---------- Data

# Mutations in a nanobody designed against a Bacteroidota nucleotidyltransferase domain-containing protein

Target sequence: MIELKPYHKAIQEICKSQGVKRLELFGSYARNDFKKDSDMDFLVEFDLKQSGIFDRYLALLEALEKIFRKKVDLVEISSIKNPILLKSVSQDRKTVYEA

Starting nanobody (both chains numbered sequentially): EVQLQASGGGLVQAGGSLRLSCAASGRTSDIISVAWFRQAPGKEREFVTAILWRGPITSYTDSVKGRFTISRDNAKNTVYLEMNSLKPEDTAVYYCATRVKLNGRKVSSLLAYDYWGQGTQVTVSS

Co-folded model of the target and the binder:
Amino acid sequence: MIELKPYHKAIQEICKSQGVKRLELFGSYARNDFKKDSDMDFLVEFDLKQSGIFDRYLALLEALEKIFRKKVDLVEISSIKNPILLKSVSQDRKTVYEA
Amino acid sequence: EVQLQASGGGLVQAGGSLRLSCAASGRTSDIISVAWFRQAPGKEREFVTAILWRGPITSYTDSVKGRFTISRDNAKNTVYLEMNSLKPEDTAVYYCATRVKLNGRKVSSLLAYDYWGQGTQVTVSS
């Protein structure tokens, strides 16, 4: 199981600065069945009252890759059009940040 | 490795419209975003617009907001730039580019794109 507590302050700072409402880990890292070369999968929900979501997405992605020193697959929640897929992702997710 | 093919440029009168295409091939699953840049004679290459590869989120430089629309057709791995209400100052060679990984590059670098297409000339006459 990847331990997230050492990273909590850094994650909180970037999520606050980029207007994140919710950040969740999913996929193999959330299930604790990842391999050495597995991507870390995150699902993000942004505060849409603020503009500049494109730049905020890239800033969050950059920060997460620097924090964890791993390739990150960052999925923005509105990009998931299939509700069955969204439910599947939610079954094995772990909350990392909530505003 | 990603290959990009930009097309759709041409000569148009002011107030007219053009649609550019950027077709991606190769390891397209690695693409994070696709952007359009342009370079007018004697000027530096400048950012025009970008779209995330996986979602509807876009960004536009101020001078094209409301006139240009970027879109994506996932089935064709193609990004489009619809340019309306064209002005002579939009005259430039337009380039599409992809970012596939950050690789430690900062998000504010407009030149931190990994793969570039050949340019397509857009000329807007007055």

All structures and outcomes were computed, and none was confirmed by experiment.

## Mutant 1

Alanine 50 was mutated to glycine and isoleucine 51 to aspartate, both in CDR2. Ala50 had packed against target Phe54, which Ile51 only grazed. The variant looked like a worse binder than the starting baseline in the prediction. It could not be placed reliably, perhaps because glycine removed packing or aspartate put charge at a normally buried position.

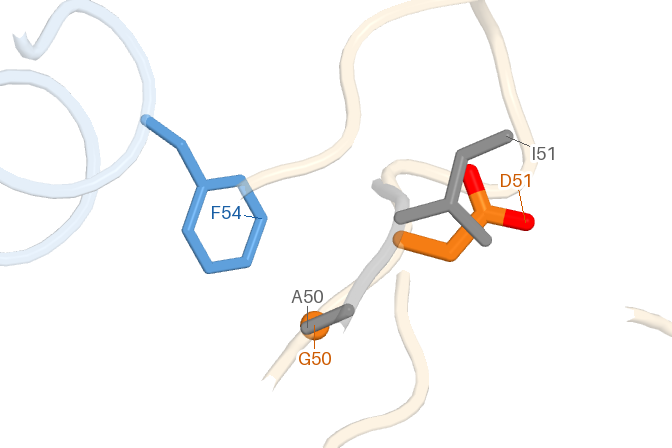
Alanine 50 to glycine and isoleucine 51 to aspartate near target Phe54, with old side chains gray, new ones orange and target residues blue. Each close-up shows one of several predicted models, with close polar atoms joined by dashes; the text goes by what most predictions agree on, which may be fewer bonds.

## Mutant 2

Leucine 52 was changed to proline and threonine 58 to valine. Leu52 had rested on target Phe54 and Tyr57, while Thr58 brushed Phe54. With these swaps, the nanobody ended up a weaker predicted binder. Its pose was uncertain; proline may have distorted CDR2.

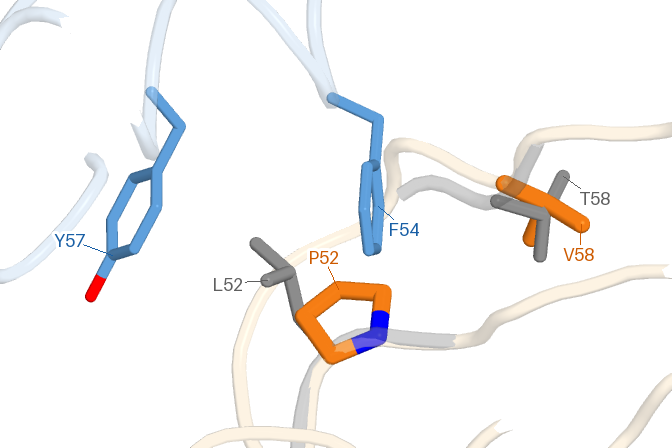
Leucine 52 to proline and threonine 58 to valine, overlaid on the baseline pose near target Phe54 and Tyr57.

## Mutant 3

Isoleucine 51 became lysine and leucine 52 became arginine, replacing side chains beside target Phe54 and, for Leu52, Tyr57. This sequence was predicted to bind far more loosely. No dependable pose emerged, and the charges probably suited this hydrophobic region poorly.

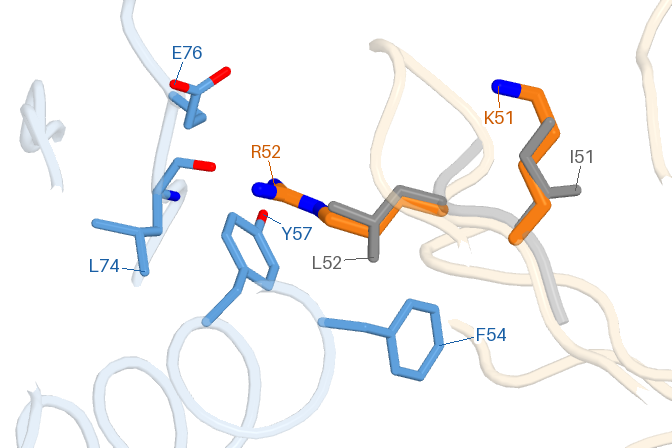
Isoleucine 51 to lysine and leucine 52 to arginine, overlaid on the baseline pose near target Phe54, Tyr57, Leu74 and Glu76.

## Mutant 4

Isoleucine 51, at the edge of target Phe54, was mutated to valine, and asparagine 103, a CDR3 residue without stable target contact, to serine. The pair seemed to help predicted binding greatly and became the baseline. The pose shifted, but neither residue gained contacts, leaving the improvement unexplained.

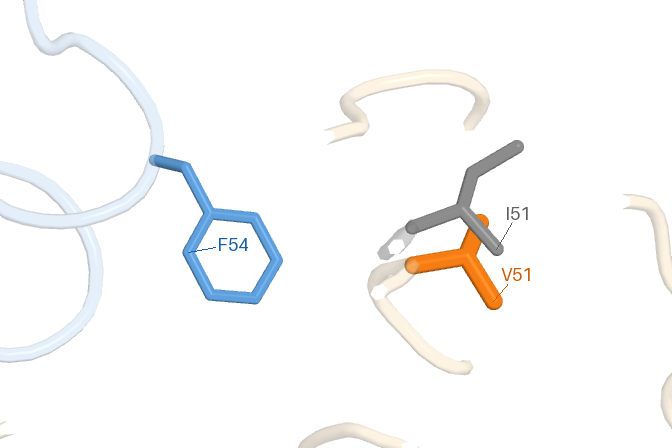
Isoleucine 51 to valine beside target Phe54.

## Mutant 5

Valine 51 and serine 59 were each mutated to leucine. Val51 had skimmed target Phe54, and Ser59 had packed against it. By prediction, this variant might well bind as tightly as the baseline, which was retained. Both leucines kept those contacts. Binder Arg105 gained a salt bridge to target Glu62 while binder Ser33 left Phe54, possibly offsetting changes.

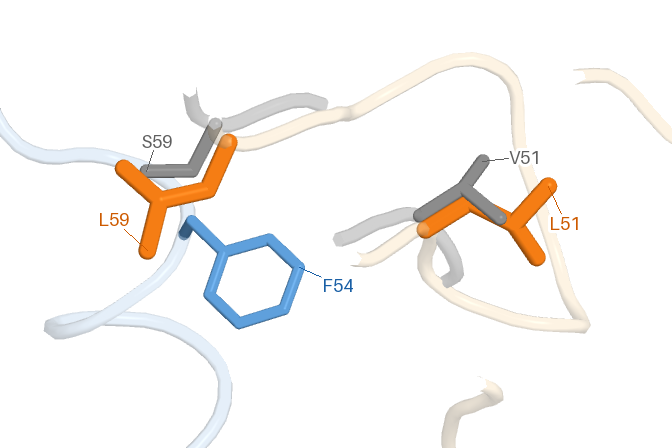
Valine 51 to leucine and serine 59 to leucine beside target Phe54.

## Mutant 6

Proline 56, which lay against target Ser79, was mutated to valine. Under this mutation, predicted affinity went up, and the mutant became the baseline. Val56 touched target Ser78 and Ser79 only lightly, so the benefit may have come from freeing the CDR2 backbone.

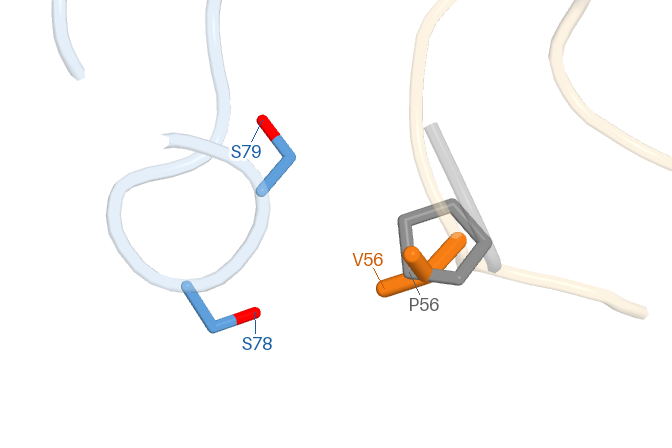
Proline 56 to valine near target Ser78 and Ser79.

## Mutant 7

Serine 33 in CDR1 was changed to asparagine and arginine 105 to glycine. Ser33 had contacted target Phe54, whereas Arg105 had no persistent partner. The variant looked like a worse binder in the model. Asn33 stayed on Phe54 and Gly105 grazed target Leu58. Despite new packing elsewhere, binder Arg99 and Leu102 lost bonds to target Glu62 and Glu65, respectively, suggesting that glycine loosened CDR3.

--------------------

Work instruction - Retype the data exactly; images stay out.

Reply to the exercise -
# Mutations in a nanobody designed against a Bacteroidota nucleotidyltransferase domain-containing protein

Target sequence: MIELKPYHKAIQEICKSQGVKRLELFGSYARNDFKKDSDMDFLVEFDLKQSGIFDRYLALLEALEKIFRKKVDLVEISSIKNPILLKSVSQDRKTVYEA

Starting nanobody (both chains numbered sequentially): EVQLQASGGGLVQAGGSLRLSCAASGRTSDIISVAWFRQAPGKEREFVTAILWRGPITSYTDSVKGRFTISRDNAKNTVYLEMNSLKPEDTAVYYCATRVKLNGRKVSSLLAYDYWGQGTQVTVSS

Co-folded model of the target and the binder:
Amino acid sequence: MIELKPYHKAIQEICKSQGVKRLELFGSYARNDFKKDSDMDFLVEFDLKQSGIFDRYLALLEALEKIFRKKVDLVEISSIKNPILLKSVSQDRKTVYEA
Amino acid sequence: EVQLQASGGGLVQAGGSLRLSCAASGRTSDIISVAWFRQAPGKEREFVTAILWRGPITSYTDSVKGRFTISRDNAKNTVYLEMNSLKPEDTAVYYCATRVKLNGRKVSSLLAYDYWGQGTQVTVSS
């Protein structure tokens, strides 16, 4: 199981600065069945009252890759059009940040 | 490795419209975003617009907001730039580019794109 507590302050700072409402880990890292070369999968929900979501997405992605020193697959929640897929992702997710 | 093919440029009168295409091939699953840049004679290459590869989120430089629309057709791995209400100052060679990984590059670098297409000339006459 990847331990997230050492990273909590850094994650909180970037999520606050980029207007994140919710950040969740999913996929193999959330299930604790990842391999050495597995991507870390995150699902993000942004505060849409603020503009500049494109730049905020890239800033969050950059920060997460620097924090964890791993390739990150960052999925923005509105990009998931299939509700069955969204439910599947939610079954094995772990909350990392909530505003 | 990603290959990009930009097309759709041409000569148009002011107030007219053009649609550019950027077709991606190769390891397209690695693409994070696709952007359009342009370079007018004697000027530096400048950012025009970008779209995330996986979602509807876009960004536009101020001078094209409301006139240009970027879109994506996932089935064709193609990004489009619809340019309306064209002005002579939009005259430039337009380039599409992809970012596939950050690789430690900062998000504010407009030149931190990994793969570039050949340019397509857009000329807007007055």

All structures and outcomes were computed, and none was confirmed by experiment.

## Mutant 1

Alanine 50 was mutated to glycine and isoleucine 51 to aspartate, both in CDR2. Ala50 had packed against target Phe54, which Ile51 only grazed. The variant looked like a worse binder than the starting baseline in the prediction. It could not be placed reliably, perhaps because glycine removed packing or aspartate put charge at a normally buried position.

Alanine 50 to glycine and isoleucine 51 to aspartate near target Phe54, with old side chains gray, new ones orange and target residues blue. Each close-up shows one of several predicted models, with close polar atoms joined by dashes; the text goes by what most predictions agree on, which may be fewer bonds.

## Mutant 2

Leucine 52 was changed to proline and threonine 58 to valine. Leu52 had rested on target Phe54 and Tyr57, while Thr58 brushed Phe54. With these swaps, the nanobody ended up a weaker predicted binder. Its pose was uncertain; proline may have distorted CDR2.

Leucine 52 to proline and threonine 58 to valine, overlaid on the baseline pose near target Phe54 and Tyr57.

## Mutant 3

Isoleucine 51 became lysine and leucine 52 became arginine, replacing side chains beside target Phe54 and, for Leu52, Tyr57. This sequence was predicted to bind far more loosely. No dependable pose emerged, and the charges probably suited this hydrophobic region poorly.

Isoleucine 51 to lysine and leucine 52 to arginine, overlaid on the baseline pose near target Phe54, Tyr57, Leu74 and Glu76.

## Mutant 4

Isoleucine 51, at the edge of target Phe54, was mutated to valine, and asparagine 103, a CDR3 residue without stable target contact, to serine. The pair seemed to help predicted binding greatly and became the baseline. The pose shifted, but neither residue gained contacts, leaving the improvement unexplained.

Isoleucine 51 to valine beside target Phe54.

## Mutant 5

Valine 51 and serine 59 were each mutated to leucine. Val51 had skimmed target Phe54, and Ser59 had packed against it. By prediction, this variant might well bind as tightly as the baseline, which was retained. Both leucines kept those contacts. Binder Arg105 gained a salt bridge to target Glu62 while binder Ser33 left Phe54, possibly offsetting changes.

Valine 51 to leucine and serine 59 to leucine beside target Phe54.

## Mutant 6

Proline 56, which lay against target Ser79, was mutated to valine. Under this mutation, predicted affinity went up, and the mutant became the baseline. Val56 touched target Ser78 and Ser79 only lightly, so the benefit may have come from freeing the CDR2 backbone.

Proline 56 to valine near target Ser78 and Ser79.

## Mutant 7

Serine 33 in CDR1 was changed to asparagine and arginine 105 to glycine. Ser33 had contacted target Phe54, whereas Arg105 had no persistent partner. The variant looked like a worse binder in the model. Asn33 stayed on Phe54 and Gly105 grazed target Leu58. Despite new packing elsewhere, binder Arg99 and Leu102 lost bonds to target Glu62 and Glu65, respectively, suggesting that glycine loosened CDR3.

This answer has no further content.